*** Information provided Section Begins ***
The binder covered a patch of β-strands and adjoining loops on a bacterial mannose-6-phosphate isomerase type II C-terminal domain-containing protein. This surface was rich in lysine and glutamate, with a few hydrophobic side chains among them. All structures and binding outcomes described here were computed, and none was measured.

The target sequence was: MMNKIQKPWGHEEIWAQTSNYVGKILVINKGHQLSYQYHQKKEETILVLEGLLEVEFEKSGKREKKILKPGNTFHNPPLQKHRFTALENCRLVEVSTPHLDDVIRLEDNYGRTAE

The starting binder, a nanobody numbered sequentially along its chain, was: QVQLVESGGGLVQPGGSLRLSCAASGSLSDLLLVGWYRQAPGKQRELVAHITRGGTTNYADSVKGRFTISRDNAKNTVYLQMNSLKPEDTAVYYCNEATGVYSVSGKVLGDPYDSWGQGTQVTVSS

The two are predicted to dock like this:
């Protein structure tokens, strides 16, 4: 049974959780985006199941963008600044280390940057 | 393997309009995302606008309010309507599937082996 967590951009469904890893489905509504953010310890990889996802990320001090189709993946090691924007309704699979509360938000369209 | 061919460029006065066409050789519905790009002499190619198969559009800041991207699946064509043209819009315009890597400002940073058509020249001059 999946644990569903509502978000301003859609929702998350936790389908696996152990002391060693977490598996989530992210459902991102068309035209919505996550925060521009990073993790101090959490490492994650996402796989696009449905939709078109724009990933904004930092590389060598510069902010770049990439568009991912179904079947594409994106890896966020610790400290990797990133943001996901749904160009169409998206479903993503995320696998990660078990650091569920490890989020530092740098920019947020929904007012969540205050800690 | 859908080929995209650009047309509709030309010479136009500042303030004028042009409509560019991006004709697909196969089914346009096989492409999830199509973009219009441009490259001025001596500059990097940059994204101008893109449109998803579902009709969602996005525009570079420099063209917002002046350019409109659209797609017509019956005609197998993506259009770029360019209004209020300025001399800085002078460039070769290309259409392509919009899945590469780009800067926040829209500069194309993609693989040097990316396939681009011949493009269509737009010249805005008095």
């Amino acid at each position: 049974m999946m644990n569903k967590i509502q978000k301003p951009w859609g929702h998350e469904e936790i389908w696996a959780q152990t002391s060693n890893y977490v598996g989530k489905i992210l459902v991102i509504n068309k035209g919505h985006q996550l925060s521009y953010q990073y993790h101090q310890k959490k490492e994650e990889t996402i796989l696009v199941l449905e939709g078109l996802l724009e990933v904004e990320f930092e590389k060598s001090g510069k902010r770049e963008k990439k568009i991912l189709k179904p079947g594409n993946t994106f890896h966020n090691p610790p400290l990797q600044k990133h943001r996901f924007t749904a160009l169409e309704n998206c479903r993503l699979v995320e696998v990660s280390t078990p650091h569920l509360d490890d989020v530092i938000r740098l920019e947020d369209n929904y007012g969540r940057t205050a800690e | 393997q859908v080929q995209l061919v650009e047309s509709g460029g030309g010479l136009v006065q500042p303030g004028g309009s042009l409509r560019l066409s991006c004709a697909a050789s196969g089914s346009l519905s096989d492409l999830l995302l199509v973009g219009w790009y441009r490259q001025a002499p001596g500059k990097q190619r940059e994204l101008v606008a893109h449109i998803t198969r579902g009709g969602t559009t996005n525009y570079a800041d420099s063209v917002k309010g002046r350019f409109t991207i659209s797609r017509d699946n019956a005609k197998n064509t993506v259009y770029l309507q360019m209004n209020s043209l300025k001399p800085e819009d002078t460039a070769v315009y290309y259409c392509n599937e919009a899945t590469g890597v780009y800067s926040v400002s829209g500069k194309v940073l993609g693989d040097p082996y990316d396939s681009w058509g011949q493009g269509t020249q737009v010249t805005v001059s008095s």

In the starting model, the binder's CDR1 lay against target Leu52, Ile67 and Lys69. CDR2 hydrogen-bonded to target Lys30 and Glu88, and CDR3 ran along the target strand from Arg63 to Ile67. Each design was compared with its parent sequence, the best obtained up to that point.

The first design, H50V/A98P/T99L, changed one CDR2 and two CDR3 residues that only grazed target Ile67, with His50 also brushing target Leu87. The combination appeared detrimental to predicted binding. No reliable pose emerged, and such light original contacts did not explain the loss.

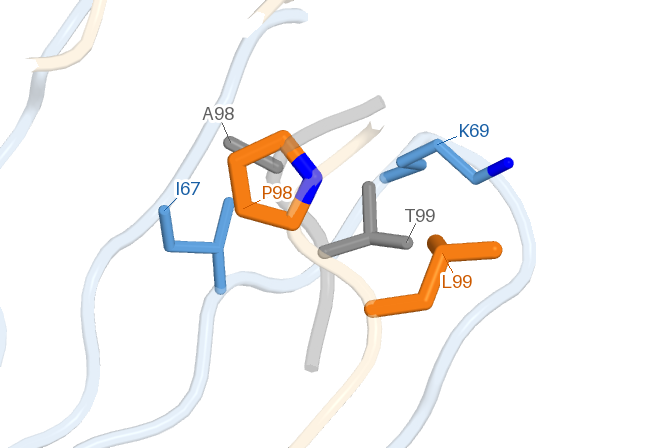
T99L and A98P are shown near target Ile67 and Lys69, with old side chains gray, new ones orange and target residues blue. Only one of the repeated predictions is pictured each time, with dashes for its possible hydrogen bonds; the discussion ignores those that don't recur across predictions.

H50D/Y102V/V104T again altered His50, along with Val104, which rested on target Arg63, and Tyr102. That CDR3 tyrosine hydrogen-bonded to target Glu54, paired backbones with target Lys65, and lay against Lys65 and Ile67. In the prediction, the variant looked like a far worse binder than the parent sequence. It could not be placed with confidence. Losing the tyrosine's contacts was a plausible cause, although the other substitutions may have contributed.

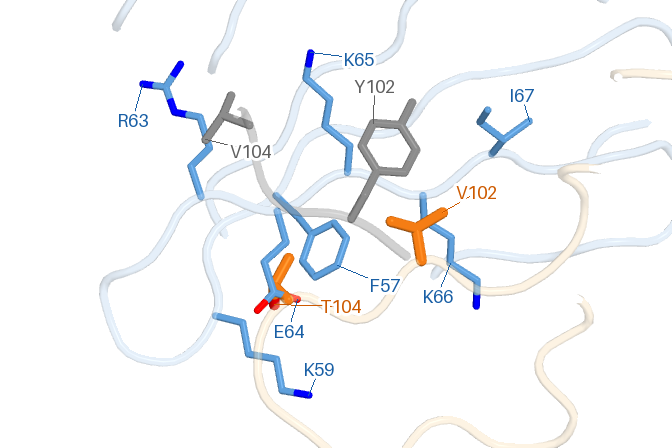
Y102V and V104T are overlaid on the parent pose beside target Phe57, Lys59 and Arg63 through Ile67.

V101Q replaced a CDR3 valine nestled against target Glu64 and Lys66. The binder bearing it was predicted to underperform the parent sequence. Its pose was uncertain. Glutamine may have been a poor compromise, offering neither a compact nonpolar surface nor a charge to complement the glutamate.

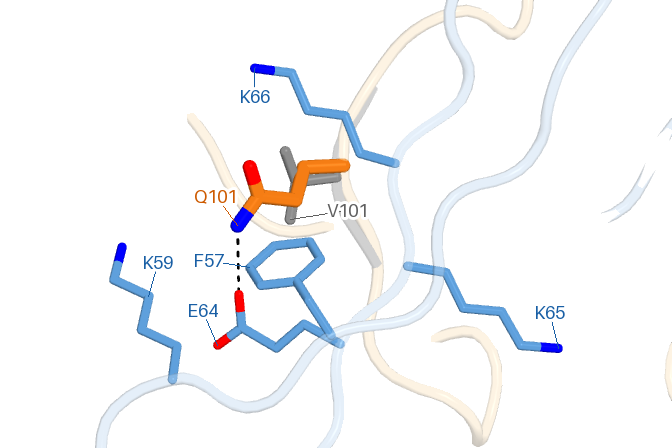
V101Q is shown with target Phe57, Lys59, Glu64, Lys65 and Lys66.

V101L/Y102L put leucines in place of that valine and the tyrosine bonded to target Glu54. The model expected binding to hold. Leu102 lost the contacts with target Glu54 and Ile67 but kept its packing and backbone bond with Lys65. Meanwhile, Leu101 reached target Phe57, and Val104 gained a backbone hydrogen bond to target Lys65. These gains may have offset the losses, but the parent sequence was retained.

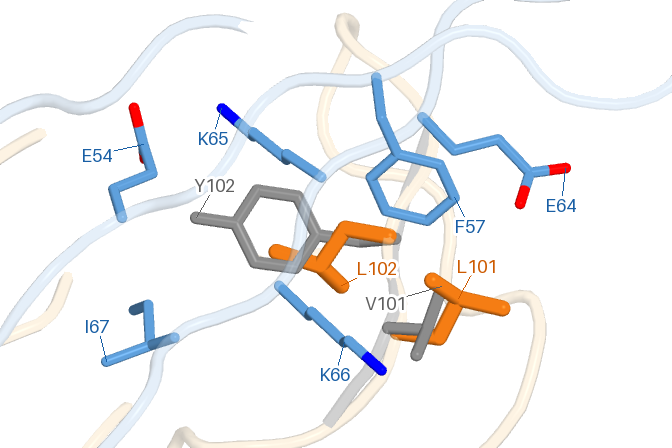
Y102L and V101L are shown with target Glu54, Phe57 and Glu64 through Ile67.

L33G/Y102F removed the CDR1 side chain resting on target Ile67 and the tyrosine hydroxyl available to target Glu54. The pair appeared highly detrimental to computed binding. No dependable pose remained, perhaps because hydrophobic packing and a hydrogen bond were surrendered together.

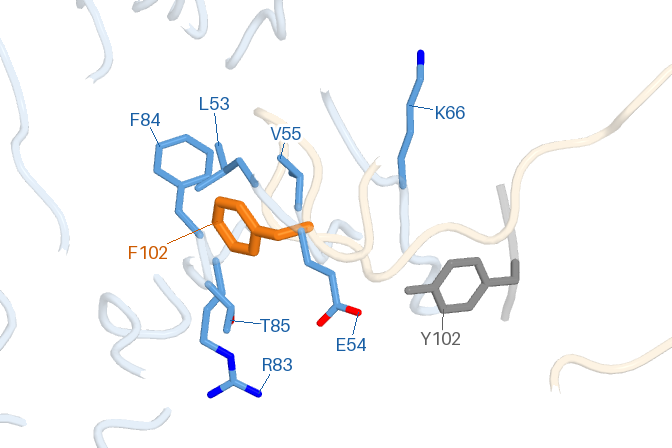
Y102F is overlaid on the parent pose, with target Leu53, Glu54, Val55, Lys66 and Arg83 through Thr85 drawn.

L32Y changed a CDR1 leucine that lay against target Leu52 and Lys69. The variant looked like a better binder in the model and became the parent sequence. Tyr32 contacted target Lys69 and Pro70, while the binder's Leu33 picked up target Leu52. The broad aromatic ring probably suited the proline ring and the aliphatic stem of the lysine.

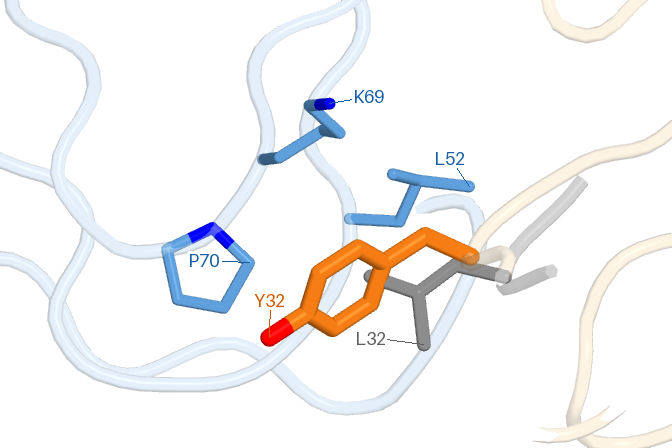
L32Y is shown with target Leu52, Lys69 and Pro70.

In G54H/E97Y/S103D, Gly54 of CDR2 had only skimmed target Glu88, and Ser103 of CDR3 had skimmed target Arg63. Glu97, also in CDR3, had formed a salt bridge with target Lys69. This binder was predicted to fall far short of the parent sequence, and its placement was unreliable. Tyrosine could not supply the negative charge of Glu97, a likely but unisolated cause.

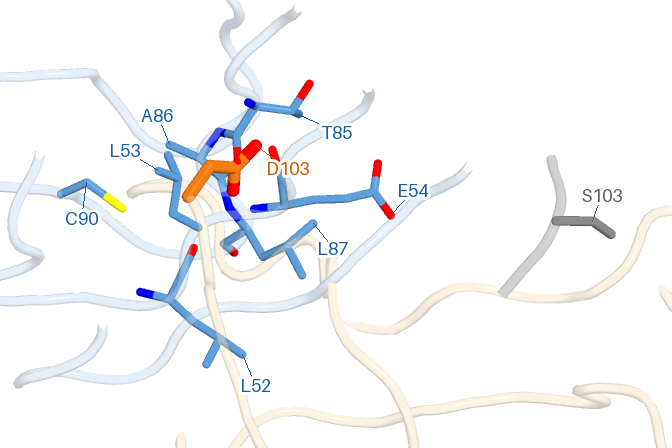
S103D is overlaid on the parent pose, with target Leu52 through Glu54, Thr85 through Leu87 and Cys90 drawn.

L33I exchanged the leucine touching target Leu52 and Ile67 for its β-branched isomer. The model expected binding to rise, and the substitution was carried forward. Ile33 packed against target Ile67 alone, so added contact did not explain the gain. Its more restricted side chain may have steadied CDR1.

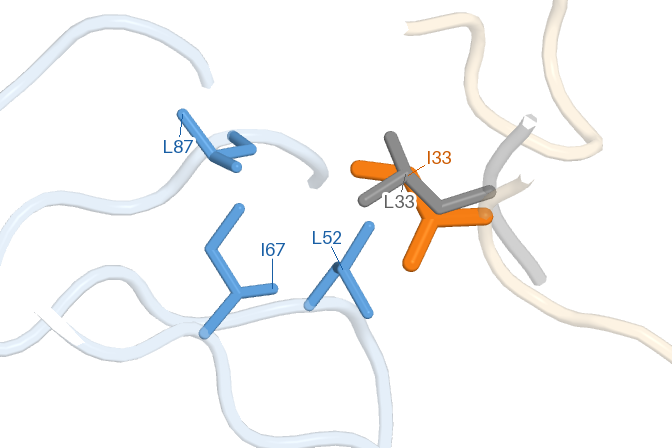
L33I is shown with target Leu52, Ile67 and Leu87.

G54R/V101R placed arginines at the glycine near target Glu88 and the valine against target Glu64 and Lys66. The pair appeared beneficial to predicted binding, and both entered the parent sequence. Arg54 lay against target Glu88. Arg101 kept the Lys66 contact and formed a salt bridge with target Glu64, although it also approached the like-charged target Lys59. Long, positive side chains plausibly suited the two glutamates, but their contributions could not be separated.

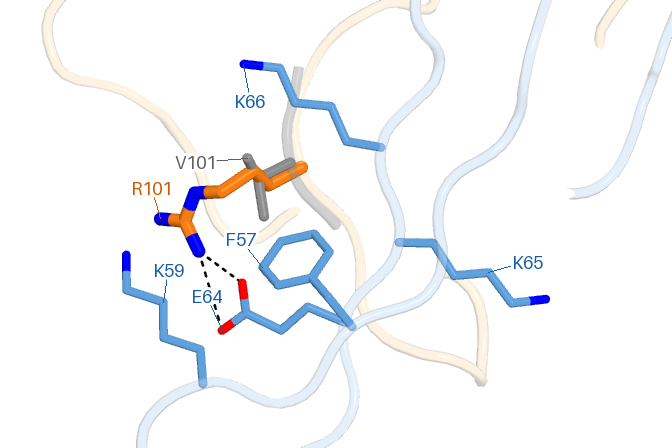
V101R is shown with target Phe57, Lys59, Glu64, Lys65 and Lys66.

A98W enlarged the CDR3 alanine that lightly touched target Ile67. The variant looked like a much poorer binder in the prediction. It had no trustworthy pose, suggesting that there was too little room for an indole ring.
*** Information provided Section Ends ***
### [Your task]
Would you copy the lines above exactly, starting with the one that has "V101L/Y102L put leucines" and ending with the one that has "Y102F is overlaid", both included, without the pictures?

### [Output for this task]
V101L/Y102L put leucines in place of that valine and the tyrosine bonded to target Glu54. The model expected binding to hold. Leu102 lost the contacts with target Glu54 and Ile67 but kept its packing and backbone bond with Lys65. Meanwhile, Leu101 reached target Phe57, and Val104 gained a backbone hydrogen bond to target Lys65. These gains may have offset the losses, but the parent sequence was retained.

Y102L and V101L are shown with target Glu54, Phe57 and Glu64 through Ile67.

L33G/Y102F removed the CDR1 side chain resting on target Ile67 and the tyrosine hydroxyl available to target Glu54. The pair appeared highly detrimental to computed binding. No dependable pose remained, perhaps because hydrophobic packing and a hydrogen bond were surrendered together.

Y102F is overlaid on the parent pose, with target Leu53, Glu54, Val55, Lys66 and Arg83 through Thr85 drawn.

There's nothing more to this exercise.